We revisit the integration of fields in N=1 Supergravity with the requirement that the effective theory has a reliable two-derivative supersymmetric description. In particular we study, in a supersymmetric manifest way, the situation where the fields that are mapped out have masses comparable to the Supersymmetry breaking scale and masses of the remaining fields. We find that as long as one stands in regions of the field configuration space where the analytic continuation to superspace of the F-flatness conditions be reliable equations of motion for the fields that are being mapped out, and provided their solutions are stable regardless the dynamics of the remaining fields, such a two-derivative description is a reliable truncation of the full effective theory.
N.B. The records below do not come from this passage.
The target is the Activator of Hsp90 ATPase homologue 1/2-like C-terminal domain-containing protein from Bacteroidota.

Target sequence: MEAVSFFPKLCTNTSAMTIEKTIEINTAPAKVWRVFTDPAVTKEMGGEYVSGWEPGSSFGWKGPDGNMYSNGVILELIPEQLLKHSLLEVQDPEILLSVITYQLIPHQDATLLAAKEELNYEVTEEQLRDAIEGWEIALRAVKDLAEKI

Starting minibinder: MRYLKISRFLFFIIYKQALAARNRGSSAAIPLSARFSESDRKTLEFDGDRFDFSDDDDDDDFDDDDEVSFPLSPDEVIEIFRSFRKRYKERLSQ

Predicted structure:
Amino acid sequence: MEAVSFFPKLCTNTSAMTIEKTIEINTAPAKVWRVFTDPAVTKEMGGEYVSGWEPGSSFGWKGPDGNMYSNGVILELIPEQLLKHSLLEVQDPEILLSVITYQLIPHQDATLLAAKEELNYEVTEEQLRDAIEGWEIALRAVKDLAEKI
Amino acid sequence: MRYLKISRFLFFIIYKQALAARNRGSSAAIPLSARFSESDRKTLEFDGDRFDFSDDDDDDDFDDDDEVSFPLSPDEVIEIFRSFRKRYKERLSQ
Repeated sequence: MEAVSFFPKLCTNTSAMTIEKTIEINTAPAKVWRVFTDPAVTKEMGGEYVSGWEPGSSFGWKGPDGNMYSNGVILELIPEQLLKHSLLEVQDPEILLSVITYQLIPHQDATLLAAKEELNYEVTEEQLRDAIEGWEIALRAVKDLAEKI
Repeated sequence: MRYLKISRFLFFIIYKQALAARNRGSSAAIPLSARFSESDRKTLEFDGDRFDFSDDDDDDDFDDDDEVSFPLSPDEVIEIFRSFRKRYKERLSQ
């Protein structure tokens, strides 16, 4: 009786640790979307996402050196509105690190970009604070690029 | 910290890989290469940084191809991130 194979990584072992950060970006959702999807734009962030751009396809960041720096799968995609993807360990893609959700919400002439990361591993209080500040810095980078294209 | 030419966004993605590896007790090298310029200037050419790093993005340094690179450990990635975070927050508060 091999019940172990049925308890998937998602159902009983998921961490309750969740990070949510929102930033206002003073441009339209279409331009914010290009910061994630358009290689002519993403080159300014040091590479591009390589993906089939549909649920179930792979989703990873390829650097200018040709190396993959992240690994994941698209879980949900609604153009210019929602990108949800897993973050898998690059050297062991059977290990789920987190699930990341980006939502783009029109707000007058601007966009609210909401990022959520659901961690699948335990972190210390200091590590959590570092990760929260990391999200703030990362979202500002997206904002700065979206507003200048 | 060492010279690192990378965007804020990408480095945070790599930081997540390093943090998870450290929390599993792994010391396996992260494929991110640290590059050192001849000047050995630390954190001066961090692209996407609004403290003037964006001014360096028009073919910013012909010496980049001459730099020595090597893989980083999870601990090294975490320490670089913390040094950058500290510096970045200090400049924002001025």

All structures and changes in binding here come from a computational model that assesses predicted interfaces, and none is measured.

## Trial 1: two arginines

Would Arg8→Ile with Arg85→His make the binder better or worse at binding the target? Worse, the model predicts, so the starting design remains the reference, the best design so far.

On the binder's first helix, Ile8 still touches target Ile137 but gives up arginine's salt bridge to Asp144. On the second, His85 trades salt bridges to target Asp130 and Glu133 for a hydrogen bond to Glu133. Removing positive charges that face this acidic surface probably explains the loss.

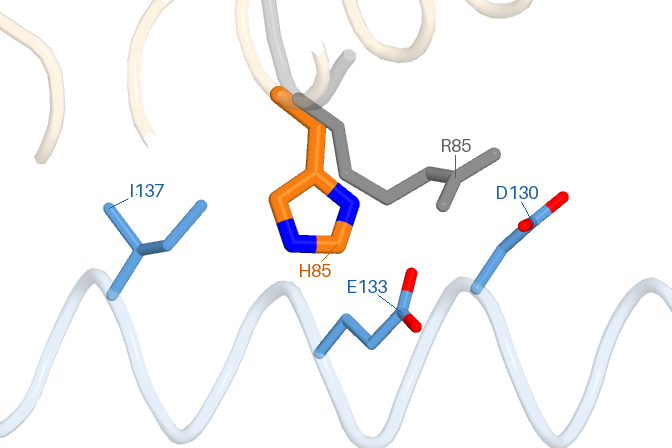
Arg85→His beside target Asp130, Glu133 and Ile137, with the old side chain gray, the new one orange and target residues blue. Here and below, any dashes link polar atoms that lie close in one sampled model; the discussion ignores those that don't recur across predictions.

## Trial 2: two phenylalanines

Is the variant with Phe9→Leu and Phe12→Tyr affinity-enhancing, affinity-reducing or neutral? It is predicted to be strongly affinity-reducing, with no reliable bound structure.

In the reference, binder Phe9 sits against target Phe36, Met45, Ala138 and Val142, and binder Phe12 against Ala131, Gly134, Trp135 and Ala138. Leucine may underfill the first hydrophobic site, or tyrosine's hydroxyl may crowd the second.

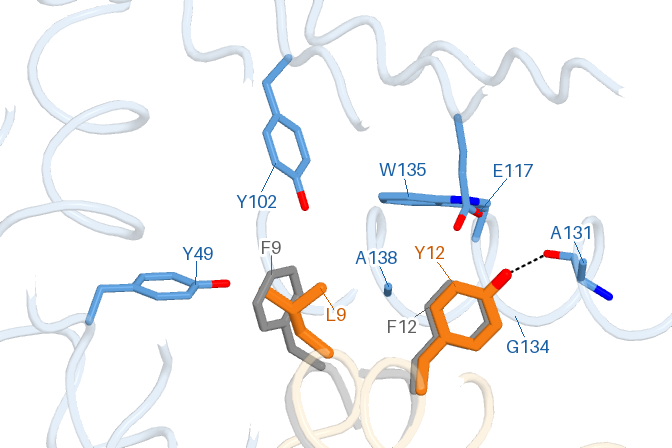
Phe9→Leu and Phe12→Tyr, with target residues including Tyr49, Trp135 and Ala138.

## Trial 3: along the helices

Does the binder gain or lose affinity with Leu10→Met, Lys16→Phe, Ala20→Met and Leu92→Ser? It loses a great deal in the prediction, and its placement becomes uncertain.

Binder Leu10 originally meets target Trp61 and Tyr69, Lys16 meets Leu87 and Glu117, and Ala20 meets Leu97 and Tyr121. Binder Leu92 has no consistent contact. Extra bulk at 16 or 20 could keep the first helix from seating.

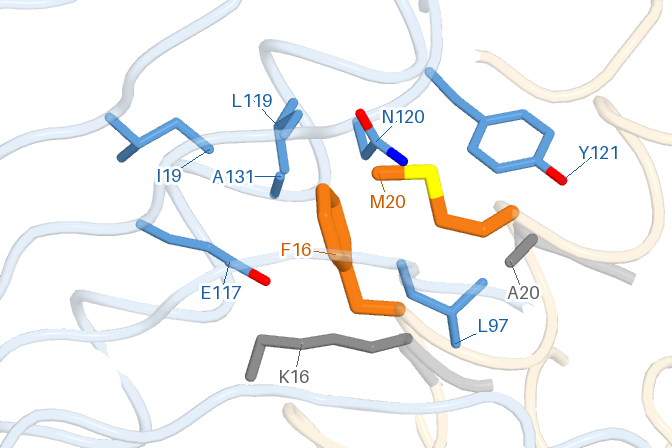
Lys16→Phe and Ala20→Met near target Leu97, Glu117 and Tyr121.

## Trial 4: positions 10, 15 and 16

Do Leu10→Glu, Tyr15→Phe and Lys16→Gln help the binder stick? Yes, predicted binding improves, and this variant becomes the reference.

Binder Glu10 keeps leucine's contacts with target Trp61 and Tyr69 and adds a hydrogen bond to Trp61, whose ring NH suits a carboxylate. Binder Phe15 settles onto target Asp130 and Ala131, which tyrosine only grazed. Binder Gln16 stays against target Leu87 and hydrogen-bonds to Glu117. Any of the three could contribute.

The study is mainly focused to models with two chiral sectors, H and L, described by a Kaehler invariant function with schematic dependencies of the form G=GH(H, H)+GL(L, L), which leads to a nearly decoupled theory that allows the previous requirements to be easily satisfied in a consistent way. Interestingly enough for the matters of our study this kind of models present an scenario that is as safe as the one presented in sequestered models. It is also possible to allow gauge symmetries as long as these appear also factorized in hidden and visible sectors. Then, the integration of the hidden vector superfields is compulsory and proceeds reliably through the D-flatness condition analytically continued to superspace.